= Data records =
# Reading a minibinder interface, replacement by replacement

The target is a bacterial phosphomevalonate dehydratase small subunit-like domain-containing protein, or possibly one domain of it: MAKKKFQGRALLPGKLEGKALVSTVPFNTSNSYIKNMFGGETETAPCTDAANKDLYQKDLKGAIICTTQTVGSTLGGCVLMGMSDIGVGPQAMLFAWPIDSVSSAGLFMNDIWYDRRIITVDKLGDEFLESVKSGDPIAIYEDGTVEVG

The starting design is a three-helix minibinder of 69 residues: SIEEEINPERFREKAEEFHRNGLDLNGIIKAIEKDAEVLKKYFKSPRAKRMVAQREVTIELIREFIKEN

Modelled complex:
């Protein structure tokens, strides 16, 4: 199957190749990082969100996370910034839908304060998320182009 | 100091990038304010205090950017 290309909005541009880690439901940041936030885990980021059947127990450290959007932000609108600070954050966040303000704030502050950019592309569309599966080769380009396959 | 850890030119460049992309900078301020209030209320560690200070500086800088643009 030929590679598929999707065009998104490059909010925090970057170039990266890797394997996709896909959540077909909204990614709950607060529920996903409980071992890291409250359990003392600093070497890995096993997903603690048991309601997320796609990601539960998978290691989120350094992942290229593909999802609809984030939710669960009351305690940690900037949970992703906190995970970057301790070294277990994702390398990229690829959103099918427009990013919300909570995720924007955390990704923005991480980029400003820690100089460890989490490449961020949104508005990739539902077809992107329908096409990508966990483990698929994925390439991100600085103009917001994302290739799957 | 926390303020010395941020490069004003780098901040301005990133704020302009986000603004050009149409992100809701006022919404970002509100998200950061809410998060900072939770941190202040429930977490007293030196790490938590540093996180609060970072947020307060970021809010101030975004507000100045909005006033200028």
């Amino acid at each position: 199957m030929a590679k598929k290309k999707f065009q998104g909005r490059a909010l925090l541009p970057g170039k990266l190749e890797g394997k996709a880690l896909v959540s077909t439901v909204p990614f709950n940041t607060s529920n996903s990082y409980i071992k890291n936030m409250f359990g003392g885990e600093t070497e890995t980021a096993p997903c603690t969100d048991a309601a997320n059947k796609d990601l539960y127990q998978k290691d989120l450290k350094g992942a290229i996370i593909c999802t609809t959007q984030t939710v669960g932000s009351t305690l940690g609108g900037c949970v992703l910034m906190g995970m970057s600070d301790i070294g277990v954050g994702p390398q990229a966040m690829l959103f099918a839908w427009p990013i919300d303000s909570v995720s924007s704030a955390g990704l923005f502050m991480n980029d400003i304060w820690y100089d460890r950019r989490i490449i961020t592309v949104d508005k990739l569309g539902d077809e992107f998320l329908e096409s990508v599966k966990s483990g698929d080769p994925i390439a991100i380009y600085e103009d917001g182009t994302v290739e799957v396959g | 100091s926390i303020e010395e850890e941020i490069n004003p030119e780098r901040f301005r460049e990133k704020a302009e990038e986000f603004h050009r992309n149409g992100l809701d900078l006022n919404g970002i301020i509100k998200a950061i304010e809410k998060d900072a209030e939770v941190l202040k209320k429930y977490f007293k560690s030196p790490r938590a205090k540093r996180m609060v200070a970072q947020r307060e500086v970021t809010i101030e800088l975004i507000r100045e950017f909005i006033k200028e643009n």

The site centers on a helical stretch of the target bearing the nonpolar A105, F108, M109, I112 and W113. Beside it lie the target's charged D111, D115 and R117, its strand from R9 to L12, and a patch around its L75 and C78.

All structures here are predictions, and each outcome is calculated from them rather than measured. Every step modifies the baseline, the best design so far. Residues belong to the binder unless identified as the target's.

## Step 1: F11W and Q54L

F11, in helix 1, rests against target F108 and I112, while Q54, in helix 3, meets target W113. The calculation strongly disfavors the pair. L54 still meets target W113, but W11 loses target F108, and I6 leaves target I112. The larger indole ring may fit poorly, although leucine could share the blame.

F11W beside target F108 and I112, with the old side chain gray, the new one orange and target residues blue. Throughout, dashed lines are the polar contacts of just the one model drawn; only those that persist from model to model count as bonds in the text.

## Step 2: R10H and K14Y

= To do =
Look above for the line with "The starting design" and the line with "structure tokens, strides", and reproduce exactly those two lines plus every line between, nothing more.

= Answer to this problem =
The starting design is a three-helix minibinder of 69 residues: SIEEEINPERFREKAEEFHRNGLDLNGIIKAIEKDAEVLKKYFKSPRAKRMVAQREVTIELIREFIKEN

Modelled complex:
């Protein structure tokens, strides 16, 4: 199957190749990082969100996370910034839908304060998320182009 | 100091990038304010205090950017 290309909005541009880690439901940041936030885990980021059947127990450290959007932000609108600070954050966040303000704030502050950019592309569309599966080769380009396959 | 850890030119460049992309900078301020209030209320560690200070500086800088643009 030929590679598929999707065009998104490059909010925090970057170039990266890797394997996709896909959540077909909204990614709950607060529920996903409980071992890291409250359990003392600093070497890995096993997903603690048991309601997320796609990601539960998978290691989120350094992942290229593909999802609809984030939710669960009351305690940690900037949970992703906190995970970057301790070294277990994702390398990229690829959103099918427009990013919300909570995720924007955390990704923005991480980029400003820690100089460890989490490449961020949104508005990739539902077809992107329908096409990508966990483990698929994925390439991100600085103009917001994302290739799957 | 926390303020010395941020490069004003780098901040301005990133704020302009986000603004050009149409992100809701006022919404970002509100998200950061809410998060900072939770941190202040429930977490007293030196790490938590540093996180609060970072947020307060970021809010101030975004507000100045909005006033200028």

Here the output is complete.